Think of an API as a secure messenger:
- You (the client) send a request: “Give me Tesla’s latest stock price.”
- The server receives it, looks it up, and replies with a structured response: “Here is the price: 250.10 USD.”
APIs let different systems talk without you manually exporting/importing files.
2. What Exactly Is an API?
API = Application Programming Interface.
- Application: The system providing data or services (Bloomberg, Yahoo Finance, your ERP).
- Programming: The structured way we ask questions (HTTP, JSON).
- Interface: The “middleman” between your software and the service.
3. Options & Types of APIs
There are several API styles.
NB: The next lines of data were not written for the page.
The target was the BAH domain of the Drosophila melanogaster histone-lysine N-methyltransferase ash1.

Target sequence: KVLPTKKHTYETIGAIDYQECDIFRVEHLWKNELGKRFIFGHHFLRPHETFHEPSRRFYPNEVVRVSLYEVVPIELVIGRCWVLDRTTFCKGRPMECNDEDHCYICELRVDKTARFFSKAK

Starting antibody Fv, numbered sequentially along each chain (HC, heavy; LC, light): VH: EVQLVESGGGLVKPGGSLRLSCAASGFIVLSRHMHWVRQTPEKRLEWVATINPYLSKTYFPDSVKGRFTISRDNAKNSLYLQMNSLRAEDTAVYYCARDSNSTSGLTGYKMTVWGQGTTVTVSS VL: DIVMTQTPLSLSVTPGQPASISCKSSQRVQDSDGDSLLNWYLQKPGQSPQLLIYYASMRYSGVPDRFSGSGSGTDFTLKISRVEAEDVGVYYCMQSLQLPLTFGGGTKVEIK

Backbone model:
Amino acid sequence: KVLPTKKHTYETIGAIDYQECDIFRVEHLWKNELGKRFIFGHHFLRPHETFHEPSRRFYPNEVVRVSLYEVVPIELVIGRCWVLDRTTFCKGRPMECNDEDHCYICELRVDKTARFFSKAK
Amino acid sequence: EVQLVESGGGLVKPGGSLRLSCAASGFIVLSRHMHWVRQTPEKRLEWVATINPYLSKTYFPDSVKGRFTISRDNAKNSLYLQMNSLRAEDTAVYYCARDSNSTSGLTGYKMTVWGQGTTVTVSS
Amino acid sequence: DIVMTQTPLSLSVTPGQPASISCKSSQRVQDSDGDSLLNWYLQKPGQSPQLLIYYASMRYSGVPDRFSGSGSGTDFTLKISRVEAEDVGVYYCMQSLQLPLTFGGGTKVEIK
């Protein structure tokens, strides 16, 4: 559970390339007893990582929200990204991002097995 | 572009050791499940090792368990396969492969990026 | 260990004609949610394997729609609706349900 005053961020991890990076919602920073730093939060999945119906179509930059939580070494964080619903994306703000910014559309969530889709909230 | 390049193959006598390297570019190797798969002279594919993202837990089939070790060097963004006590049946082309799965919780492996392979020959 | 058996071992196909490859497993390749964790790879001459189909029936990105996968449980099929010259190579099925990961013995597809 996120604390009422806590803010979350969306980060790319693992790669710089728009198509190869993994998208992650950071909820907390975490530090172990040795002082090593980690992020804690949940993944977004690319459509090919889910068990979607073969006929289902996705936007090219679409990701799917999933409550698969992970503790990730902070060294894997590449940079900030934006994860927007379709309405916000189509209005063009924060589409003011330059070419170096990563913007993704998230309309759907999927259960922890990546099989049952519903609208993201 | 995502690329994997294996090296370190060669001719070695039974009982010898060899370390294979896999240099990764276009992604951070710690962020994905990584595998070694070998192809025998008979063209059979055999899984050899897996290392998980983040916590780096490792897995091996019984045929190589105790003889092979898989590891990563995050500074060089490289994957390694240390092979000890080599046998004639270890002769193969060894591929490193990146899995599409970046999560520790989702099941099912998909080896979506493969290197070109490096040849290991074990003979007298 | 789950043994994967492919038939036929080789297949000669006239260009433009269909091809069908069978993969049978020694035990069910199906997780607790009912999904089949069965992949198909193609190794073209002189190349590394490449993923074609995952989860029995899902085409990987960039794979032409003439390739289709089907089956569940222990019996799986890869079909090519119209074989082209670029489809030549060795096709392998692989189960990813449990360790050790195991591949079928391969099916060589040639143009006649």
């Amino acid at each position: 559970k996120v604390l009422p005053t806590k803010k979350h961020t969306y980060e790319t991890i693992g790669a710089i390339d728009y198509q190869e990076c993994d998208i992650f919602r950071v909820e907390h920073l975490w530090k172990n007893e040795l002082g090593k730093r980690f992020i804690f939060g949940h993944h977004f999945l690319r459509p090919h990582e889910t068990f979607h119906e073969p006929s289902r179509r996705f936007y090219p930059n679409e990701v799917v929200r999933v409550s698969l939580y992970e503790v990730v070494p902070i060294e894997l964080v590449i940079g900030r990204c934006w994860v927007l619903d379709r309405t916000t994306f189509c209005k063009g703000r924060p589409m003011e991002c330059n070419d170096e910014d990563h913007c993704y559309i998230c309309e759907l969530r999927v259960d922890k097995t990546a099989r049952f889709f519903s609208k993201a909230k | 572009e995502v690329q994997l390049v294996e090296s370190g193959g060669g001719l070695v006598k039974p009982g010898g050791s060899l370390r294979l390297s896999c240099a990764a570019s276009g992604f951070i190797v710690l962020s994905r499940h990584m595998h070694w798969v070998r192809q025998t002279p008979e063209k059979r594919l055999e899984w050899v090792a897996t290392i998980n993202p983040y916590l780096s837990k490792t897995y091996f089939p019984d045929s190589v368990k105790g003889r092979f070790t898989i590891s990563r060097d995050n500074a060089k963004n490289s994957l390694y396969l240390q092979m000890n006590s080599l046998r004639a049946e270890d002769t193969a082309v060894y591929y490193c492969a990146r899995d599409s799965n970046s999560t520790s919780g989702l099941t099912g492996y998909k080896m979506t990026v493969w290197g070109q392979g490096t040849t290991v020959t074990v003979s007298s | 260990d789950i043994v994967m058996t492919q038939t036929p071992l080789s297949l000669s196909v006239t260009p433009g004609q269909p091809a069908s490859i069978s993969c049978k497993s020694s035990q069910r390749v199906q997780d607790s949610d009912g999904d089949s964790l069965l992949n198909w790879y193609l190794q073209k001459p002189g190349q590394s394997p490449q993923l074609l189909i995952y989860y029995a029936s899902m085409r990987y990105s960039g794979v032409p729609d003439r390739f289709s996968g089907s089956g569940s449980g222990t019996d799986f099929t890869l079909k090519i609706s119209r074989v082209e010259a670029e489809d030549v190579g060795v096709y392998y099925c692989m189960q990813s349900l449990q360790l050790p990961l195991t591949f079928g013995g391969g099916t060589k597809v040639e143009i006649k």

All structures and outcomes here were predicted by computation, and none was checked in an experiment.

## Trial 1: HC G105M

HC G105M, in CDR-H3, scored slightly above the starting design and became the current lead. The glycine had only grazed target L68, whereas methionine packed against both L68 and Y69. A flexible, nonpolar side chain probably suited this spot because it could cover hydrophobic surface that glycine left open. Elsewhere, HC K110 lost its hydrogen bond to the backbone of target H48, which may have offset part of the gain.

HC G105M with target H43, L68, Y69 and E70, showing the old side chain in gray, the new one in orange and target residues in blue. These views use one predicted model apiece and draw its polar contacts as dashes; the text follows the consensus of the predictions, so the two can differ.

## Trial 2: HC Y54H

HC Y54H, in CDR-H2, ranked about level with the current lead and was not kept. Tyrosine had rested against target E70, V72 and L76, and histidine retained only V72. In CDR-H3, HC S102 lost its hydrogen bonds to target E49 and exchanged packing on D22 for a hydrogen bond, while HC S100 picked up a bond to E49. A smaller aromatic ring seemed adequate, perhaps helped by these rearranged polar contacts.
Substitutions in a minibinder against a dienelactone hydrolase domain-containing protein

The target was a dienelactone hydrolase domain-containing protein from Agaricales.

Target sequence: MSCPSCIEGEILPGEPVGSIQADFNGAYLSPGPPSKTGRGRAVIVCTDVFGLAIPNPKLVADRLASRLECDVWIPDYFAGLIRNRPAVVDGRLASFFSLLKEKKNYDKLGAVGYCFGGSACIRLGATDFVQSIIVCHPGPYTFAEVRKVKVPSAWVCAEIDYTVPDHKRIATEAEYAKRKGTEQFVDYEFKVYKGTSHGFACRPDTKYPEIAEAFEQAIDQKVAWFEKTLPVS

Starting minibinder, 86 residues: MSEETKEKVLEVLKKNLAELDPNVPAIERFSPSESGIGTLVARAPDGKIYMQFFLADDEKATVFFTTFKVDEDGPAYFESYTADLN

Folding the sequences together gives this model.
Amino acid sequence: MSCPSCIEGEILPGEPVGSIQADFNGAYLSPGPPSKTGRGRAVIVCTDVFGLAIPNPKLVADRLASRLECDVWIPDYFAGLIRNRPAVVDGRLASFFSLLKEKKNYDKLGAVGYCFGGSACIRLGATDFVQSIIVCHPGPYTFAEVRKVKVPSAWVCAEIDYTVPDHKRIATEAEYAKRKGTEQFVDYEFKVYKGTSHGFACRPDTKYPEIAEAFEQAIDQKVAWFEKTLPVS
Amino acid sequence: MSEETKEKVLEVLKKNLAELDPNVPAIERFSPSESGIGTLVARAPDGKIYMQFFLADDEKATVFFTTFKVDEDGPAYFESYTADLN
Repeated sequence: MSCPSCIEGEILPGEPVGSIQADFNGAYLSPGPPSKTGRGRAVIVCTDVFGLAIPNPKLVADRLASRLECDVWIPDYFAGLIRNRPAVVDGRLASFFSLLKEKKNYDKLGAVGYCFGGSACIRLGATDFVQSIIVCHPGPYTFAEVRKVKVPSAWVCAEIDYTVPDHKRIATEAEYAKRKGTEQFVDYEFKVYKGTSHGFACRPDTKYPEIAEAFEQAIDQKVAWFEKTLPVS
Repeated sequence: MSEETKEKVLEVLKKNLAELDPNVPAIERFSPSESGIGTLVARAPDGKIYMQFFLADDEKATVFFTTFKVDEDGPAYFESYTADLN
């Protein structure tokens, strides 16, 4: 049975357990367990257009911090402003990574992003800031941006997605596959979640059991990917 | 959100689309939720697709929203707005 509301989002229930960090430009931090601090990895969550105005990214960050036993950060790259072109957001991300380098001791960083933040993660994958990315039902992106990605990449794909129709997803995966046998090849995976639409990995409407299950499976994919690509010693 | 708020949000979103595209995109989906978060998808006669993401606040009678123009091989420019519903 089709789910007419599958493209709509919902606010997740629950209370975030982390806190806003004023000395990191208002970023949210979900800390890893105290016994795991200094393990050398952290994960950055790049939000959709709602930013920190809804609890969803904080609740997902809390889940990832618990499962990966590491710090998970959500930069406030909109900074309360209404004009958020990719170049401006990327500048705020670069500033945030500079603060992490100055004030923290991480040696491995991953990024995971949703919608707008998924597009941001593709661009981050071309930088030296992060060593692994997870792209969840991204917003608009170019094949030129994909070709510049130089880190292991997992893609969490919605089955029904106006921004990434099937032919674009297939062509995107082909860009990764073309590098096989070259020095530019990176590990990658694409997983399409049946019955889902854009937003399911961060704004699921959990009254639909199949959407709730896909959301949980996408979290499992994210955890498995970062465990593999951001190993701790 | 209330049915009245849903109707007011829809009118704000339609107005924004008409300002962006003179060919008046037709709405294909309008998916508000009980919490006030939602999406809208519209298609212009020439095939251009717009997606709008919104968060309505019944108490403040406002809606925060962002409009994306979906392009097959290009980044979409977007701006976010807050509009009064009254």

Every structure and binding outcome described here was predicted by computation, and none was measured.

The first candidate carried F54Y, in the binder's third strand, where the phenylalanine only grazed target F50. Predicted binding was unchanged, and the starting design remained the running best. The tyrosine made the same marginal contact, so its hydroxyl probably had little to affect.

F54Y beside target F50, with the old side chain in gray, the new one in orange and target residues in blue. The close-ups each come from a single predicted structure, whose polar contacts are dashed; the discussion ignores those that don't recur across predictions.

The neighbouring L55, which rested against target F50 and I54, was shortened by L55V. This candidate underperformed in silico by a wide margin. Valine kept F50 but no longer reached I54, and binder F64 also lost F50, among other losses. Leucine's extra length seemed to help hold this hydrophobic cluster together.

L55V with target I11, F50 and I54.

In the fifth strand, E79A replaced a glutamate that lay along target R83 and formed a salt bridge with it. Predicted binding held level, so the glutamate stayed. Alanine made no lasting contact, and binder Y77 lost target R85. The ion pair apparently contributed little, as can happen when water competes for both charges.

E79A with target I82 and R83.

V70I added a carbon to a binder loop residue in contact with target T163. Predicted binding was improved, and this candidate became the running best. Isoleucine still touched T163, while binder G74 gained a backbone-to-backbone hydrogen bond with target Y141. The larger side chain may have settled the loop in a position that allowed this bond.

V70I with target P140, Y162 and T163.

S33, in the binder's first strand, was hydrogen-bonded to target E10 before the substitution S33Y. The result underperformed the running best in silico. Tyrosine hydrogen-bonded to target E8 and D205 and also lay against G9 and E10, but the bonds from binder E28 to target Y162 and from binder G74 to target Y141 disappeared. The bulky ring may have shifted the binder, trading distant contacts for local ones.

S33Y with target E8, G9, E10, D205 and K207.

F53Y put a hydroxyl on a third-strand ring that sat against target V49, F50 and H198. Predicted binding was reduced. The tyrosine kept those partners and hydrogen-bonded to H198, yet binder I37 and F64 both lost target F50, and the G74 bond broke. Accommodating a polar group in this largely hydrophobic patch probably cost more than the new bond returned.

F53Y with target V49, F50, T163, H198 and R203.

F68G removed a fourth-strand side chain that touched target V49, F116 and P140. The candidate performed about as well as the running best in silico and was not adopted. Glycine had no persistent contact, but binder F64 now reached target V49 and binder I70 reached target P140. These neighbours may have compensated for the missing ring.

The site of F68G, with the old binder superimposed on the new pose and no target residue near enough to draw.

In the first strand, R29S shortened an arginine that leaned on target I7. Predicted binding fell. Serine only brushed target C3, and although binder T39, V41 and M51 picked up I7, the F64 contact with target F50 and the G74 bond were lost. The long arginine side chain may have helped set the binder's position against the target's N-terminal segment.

The most relevant for finance & business:
API Style | How It Works | Pros | Cons | Common Use in Finance |
---|---|---|---|---|
REST | Request/response over HTTP. Structured JSON. | Simple, widely supported | Sometimes “over-fetches” data | Market data, payment gateways, ERP connectors |
GraphQL | You specify exactly what fields you want. | Flexible, efficient | More complex to learn | Some fintech dashboards, flexible analytics |
SOAP | XML-based protocol (older). | Secure, robust | Heavy, verbose | Legacy banking & insurance systems |
Webhooks | The server pushes data to you. | Real-time updates | Less control | Notifications (payments, trades) |
4. REST in Action (Simple Example)
REST APIs are the most common. Let’s fetch the latest Bitcoin price from a free service:
import requests
url = "https://api.coindesk.com/v1/bpi/currentprice/BTC.json"
res = requests.get(url)
data = res.json()
print("Bitcoin Price:", data["bpi"]["USD"]["rate"])
✅ Key points:
requests.get(url)
→ send a requestres.json()
→ parse the response into structured Python- You get a usable number (
62,450.23
) instead of a web page.
5. FastAPI Example (Building Your Own API)
APIs aren’t just for big players — you can build your own for internal finance teams.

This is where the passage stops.